In New York state a number of counties have invoked Ordinances which prevent developers from clear-cutting lots for housing, a practice which is done routinely in Australia.  Counties are also preventing people who have newly bought into the area from cutting down trees on their property stating that this action changes the character of the town.  They say it is unacceptable for people buy into an area because it looks good, then proceed to make the area look bad by cutting down the trees on their property & even asking that the street trees be removed as well.

In one County in New York both the community & the Governing bodies because upset when they realised the green canopy had decreased.  Now there are strict town codes preventing the removal of trees & hefty fines for those who chop first & ask questions later.  The County knows who have chopped down trees on their property not only because of reporting from neighbours, but also, because they have done a tree inventory & this is monitored on a regular basis.

Significant proof is required if residents accuse trees of causing damage.  All trees cut down on private property have to be immediately replaced.  There are also strict requirements about the species of tree that is required to be planted in the place of a tree that has been removed.  A property owner cannot cut down a large tree & replace it with a small growing tree unless they have accepted proof as to why this is necessary & they certainly cannot elect to not plant a replacement tree without good reason.
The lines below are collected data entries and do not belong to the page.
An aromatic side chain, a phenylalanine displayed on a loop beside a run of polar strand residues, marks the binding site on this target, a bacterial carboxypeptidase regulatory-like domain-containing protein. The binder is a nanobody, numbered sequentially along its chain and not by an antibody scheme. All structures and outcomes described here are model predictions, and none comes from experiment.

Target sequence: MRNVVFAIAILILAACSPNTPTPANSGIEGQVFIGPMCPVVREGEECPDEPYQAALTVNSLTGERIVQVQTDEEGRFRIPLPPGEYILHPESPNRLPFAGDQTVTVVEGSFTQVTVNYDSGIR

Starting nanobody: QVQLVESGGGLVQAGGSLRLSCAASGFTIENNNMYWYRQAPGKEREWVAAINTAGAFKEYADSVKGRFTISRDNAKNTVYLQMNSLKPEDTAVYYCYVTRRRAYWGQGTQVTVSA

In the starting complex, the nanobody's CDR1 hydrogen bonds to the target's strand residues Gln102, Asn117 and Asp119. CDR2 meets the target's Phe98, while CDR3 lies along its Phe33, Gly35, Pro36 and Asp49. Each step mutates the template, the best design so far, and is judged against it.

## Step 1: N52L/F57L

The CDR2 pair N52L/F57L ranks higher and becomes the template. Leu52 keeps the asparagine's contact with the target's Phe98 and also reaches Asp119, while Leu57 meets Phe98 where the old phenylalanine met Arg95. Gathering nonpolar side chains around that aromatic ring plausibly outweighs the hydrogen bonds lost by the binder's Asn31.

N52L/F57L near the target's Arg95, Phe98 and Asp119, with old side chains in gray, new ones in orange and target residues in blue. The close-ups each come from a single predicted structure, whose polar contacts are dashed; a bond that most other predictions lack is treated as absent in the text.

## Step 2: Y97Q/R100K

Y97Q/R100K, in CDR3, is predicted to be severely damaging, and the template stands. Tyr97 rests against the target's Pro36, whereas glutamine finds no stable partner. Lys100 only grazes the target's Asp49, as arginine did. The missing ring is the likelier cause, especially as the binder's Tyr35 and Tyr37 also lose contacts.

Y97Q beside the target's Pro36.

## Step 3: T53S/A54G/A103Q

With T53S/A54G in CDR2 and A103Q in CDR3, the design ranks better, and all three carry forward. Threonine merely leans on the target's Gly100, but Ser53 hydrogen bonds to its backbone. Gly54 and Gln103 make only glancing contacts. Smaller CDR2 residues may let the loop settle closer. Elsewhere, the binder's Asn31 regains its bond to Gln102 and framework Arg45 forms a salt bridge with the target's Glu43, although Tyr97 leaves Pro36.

I highly doubt they allow pruning of street trees done by residents to ensure a tree doesn’t grow, a practice that is reasonably common in the streets of Marrickville LGA.
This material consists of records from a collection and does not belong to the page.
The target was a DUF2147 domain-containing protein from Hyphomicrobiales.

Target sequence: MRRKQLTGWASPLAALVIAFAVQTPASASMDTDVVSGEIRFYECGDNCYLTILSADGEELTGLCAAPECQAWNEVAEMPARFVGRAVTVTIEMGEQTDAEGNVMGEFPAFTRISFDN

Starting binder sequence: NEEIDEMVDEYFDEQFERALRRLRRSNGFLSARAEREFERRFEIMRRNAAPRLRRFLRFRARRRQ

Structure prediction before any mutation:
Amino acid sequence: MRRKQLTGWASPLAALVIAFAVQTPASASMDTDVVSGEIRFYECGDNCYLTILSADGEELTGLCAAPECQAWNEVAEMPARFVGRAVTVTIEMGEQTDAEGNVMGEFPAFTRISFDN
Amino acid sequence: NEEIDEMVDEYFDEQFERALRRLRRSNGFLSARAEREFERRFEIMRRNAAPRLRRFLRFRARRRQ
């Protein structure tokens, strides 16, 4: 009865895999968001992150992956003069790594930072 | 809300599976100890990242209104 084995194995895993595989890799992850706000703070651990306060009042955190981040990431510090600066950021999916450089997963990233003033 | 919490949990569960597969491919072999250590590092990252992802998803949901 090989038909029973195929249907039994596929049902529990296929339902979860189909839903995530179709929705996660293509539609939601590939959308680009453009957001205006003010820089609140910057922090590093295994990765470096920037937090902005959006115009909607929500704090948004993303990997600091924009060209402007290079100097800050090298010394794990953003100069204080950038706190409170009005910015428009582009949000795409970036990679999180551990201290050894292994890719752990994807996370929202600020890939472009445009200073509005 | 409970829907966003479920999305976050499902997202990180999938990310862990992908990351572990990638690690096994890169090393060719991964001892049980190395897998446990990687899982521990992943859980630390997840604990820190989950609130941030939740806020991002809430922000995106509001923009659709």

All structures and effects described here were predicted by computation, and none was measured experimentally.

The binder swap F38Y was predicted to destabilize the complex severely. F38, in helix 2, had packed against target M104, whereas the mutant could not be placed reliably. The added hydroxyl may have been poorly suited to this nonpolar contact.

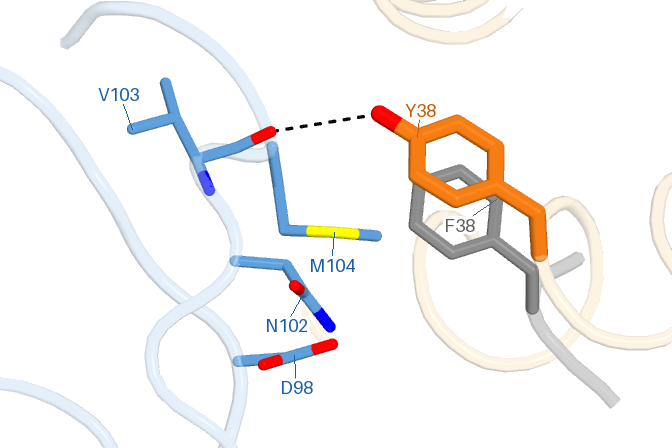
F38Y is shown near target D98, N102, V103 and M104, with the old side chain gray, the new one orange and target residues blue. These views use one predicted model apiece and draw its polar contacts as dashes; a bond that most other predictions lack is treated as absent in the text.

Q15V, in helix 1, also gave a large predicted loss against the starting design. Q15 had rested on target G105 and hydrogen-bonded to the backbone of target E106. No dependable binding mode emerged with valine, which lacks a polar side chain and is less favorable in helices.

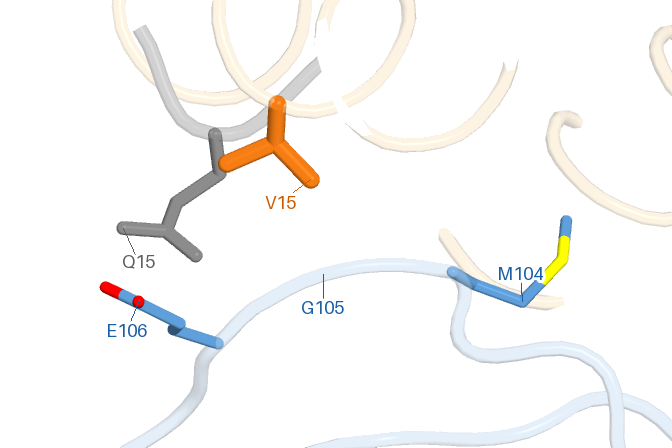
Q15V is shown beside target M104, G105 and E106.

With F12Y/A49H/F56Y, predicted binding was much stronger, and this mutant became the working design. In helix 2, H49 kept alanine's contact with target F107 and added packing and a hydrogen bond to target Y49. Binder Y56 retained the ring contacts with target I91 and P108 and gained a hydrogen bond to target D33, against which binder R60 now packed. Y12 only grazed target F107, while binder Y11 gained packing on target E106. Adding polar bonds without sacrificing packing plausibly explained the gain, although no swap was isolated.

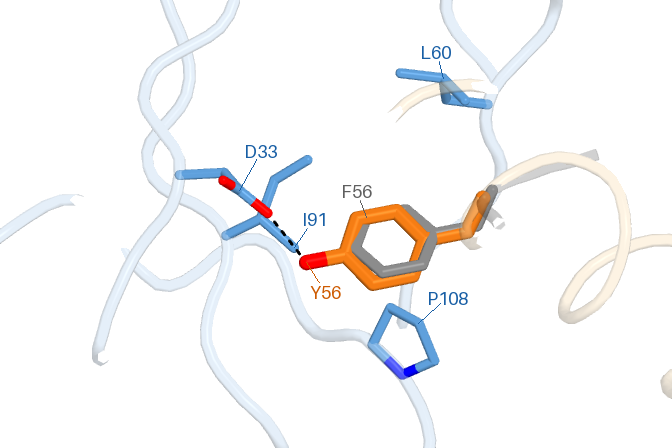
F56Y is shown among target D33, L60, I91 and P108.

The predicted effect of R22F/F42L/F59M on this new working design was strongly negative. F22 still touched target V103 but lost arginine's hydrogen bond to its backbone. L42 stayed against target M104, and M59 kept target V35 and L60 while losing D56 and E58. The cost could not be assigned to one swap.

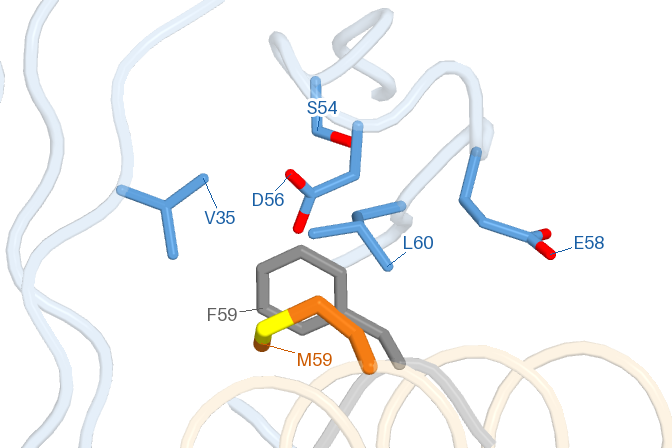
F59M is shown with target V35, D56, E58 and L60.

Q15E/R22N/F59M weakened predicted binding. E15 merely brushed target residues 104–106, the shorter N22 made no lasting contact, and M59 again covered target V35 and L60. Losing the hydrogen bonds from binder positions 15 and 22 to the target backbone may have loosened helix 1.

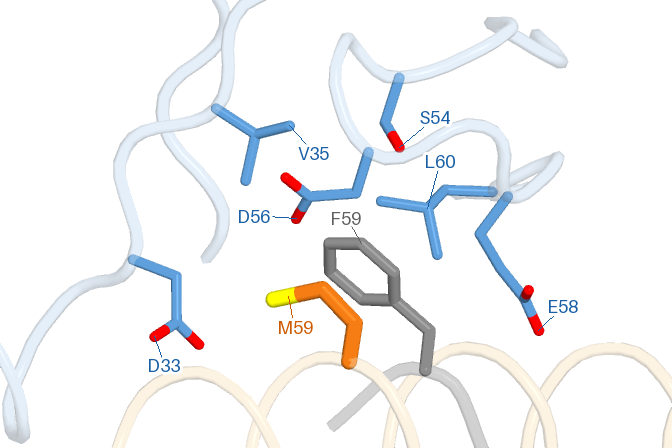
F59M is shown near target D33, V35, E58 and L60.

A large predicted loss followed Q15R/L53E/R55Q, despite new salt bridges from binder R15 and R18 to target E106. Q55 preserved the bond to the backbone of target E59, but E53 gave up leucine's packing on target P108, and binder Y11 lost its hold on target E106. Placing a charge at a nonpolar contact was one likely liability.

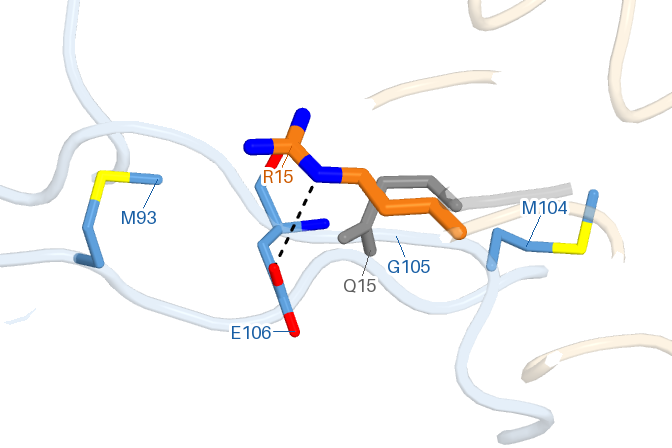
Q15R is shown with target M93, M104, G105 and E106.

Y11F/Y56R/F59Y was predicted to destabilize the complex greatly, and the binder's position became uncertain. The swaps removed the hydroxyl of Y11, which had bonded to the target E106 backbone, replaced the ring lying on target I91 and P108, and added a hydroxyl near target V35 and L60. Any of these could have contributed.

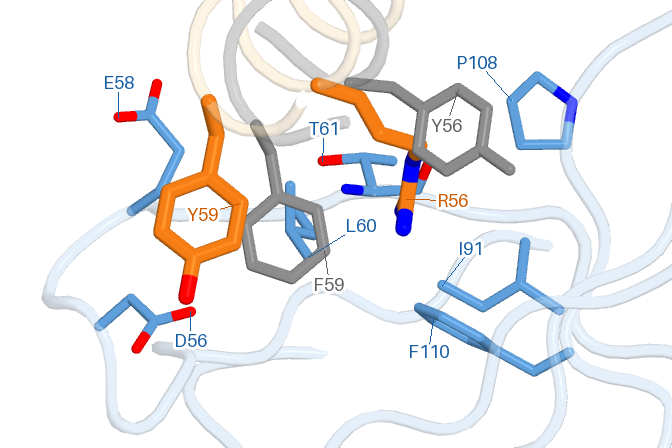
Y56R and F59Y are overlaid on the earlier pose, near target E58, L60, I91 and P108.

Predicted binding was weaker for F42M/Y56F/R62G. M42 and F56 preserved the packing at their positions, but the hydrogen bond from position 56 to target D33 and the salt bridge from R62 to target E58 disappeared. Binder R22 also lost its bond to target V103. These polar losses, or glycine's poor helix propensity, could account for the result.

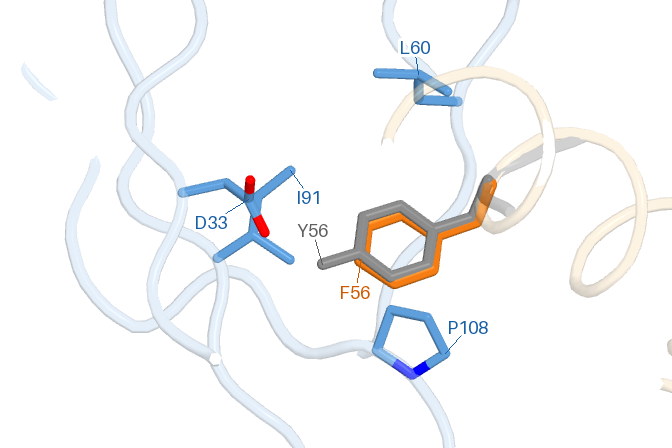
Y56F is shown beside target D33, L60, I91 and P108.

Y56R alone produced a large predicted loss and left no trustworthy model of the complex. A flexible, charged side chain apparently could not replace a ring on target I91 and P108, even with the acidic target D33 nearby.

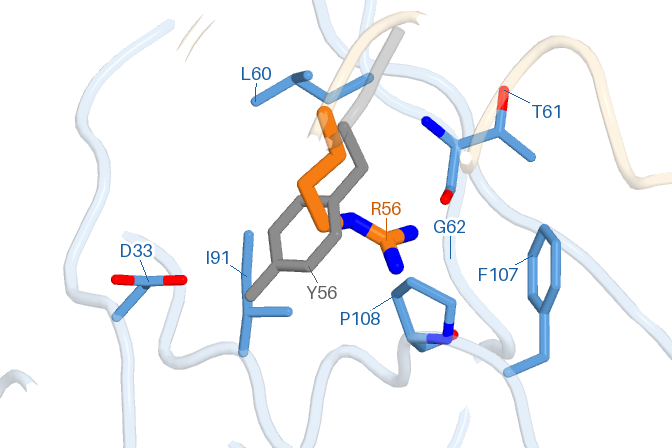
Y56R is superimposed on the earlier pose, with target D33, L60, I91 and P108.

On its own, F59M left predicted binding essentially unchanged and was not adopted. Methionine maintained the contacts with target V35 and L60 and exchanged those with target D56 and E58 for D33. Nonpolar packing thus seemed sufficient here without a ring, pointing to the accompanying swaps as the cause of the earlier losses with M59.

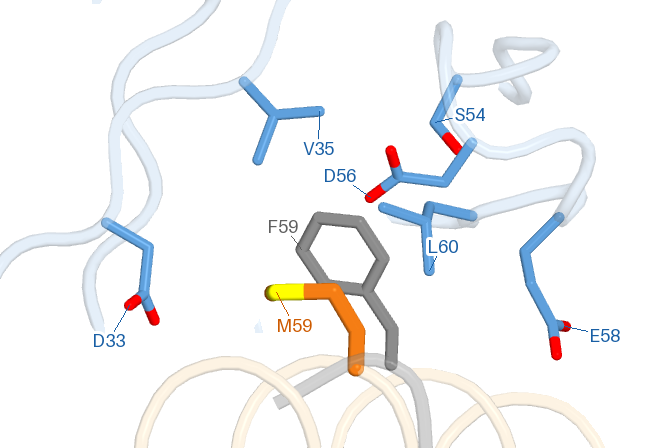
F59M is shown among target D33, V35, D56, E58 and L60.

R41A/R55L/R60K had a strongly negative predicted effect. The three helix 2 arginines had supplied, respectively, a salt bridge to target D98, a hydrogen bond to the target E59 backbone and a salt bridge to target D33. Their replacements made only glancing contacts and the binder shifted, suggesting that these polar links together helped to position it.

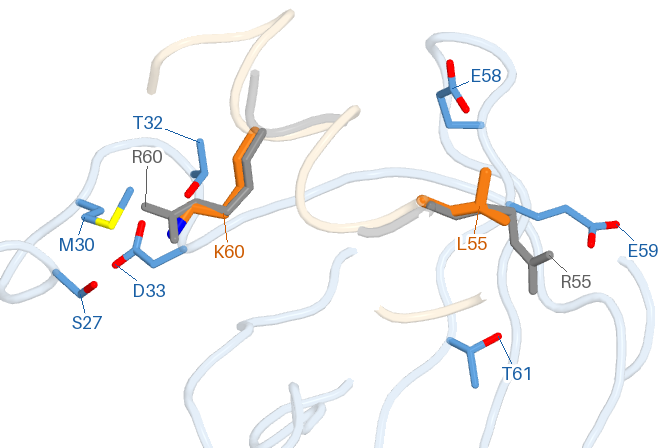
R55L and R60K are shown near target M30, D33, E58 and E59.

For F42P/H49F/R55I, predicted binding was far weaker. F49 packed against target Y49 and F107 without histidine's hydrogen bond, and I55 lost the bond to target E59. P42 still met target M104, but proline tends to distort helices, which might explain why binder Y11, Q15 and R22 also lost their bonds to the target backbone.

The community is educated about the benefits of trees from school upwards.  There may be significant debate & denial about anthropogenic climate change in America, but most people know that trees collect storm runoff, prevent soil erosion, remove pollutants from the air & raise property values.  Neither the community nor the Governing bodies are willing to allow what they openly term ‘tree haters’ to remove trees without good reason.  They believe that trees belong to the community & should be protected by the community.  They also strongly believe that trees are vital to the community’s well being.

We often follow America in our likes & customs.  I am hoping that a general love, knowledge & appreciation of trees become the norm in our society.  If the climate change scientists are correct, we don’t have too long because we need trees now more than we ever have in the known history of mankind & trees take decades to grow to the size needed to be effective in removing & storing CO2 from our atmosphere.   We need to start now.